Because I was never going to have love (this realization, too painful to linger over, I embraced swiftly and finally), I cast myself in the role of Hero of Love. Instead of proving my worth on the chemotherapy table, I would become a hero through my understanding of the real beauty that existed in the world. I decided that it was my very ugliness that allowed me access to this other beauty. My face may have closed the door on love and beauty in their fleeting states, but didn't my face also open me up to perceptions I might otherwise be blind to? At the end of each day, as I lay in the bathtub, I looked at my undeveloped child's body. I considered the desire to have it develop into a woman's body a weakness, a straying from my chosen path of truth. And as I lay in bed at night, I considered my powers, my heightened sense of self-awareness, feeling not as if I had chosen this path, but that it had been chosen for me.
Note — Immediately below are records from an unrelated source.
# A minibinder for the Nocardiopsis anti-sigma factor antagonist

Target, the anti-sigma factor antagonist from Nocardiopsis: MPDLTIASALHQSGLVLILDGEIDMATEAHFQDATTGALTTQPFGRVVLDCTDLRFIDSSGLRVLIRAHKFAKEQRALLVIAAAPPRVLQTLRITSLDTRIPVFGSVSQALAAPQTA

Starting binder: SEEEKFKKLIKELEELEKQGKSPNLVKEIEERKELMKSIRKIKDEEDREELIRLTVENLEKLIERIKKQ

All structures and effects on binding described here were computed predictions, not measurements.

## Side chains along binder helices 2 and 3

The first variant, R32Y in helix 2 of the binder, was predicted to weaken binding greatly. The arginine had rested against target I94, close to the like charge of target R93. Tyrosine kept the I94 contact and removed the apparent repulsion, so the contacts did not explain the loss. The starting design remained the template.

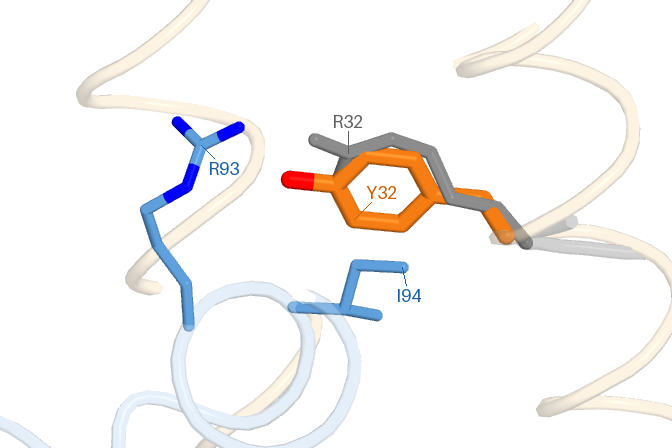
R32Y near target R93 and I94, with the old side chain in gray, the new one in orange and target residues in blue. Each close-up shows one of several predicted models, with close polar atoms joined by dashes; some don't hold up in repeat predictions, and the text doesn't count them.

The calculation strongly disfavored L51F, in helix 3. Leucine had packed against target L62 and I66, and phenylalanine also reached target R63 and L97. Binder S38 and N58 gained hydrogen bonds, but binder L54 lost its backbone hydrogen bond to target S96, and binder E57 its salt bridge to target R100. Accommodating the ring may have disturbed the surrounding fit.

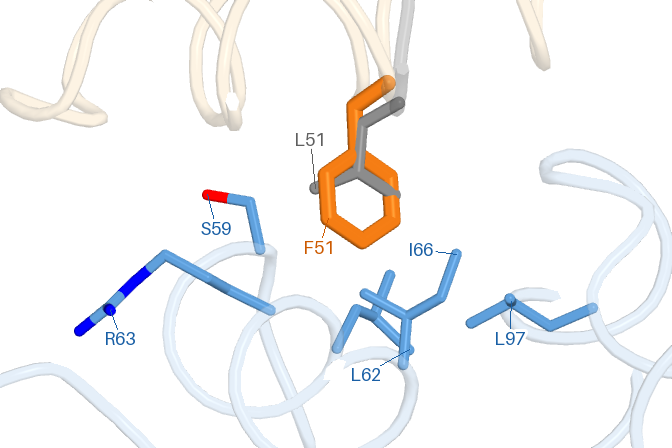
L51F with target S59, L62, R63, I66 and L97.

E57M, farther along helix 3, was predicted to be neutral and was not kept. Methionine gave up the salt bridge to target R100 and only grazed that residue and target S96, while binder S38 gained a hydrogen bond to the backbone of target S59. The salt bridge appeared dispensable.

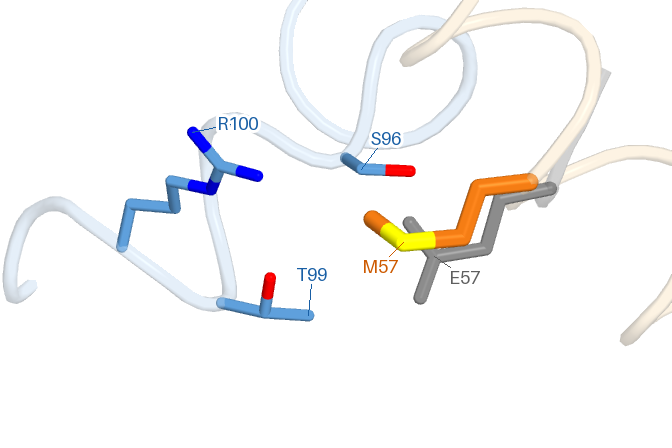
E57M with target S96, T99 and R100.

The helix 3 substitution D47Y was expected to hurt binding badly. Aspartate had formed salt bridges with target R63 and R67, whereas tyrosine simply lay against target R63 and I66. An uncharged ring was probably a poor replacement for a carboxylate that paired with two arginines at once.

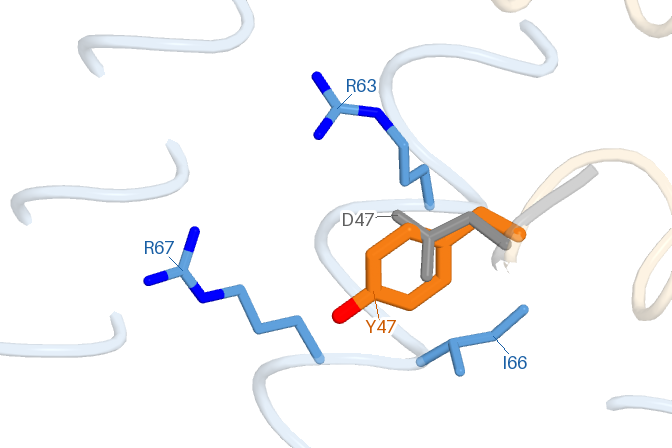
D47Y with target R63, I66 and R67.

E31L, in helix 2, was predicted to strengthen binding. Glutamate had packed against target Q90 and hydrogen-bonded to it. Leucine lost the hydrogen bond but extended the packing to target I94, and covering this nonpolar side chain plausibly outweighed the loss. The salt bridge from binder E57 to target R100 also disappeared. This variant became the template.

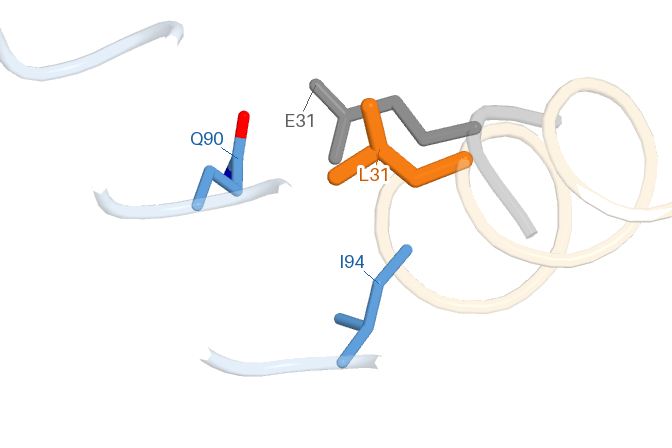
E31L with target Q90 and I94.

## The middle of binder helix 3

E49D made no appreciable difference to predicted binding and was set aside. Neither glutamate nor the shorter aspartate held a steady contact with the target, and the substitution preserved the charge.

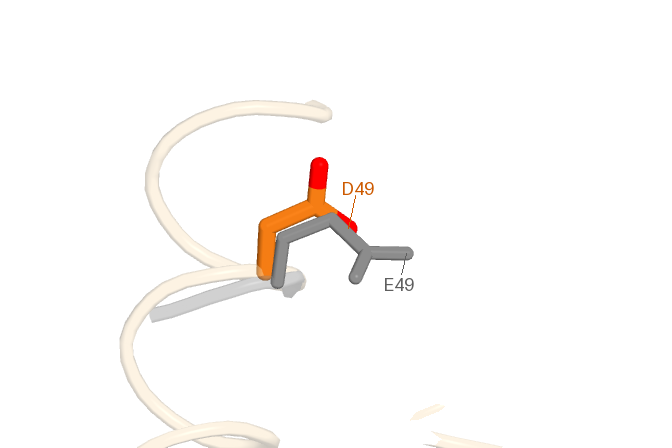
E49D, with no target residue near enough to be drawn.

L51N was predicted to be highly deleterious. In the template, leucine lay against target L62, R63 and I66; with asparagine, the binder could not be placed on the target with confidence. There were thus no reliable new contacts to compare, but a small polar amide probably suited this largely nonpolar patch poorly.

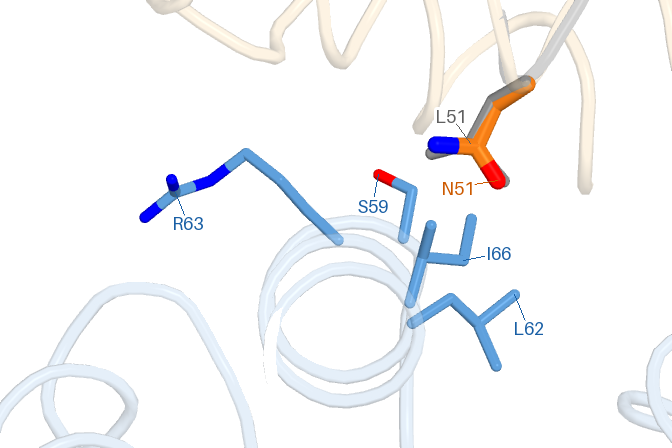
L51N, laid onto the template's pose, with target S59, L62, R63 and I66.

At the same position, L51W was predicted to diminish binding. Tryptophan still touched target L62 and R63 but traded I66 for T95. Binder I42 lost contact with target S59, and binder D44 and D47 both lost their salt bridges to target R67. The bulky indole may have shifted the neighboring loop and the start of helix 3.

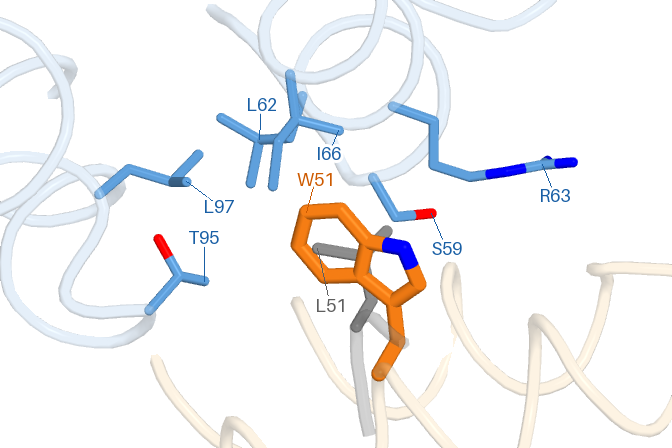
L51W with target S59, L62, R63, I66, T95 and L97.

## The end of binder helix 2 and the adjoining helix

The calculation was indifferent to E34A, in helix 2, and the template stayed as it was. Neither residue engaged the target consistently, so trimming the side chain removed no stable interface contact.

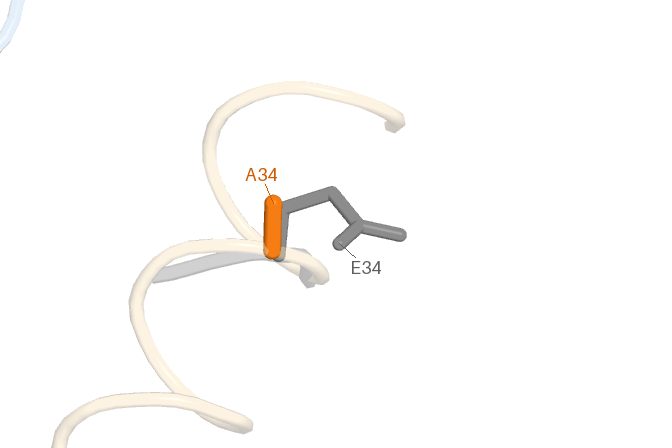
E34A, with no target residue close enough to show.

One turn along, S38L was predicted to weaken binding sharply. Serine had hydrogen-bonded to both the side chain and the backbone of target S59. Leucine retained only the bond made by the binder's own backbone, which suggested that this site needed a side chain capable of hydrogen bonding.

Beauty had nothing to do with the ephemeral world of boys, of this I felt sure. This was driven home to me when junior high school started again and I watched my sister and her friends begin their own puberty. They put on blue eye shadow, blow-dried their hair, and spent interminable hours at the local mall. My own notions of what made a woman beautiful were more classically oriented: if I could look like anyone in the world it would be either Marlene Dietrich or Botticelli's Venus. I definitely did not aspire to look like Farrah Fawcett, of this much I was sure. I looked at girls in my class, with their perfect faces, and wondered why on earth they ruined them with so much makeup, such stupid hair. If I had a face like that, I told myself—then harshly reprimanded myself for any stirrings of desire. My face was my face, and it was stupid to wish it any other way.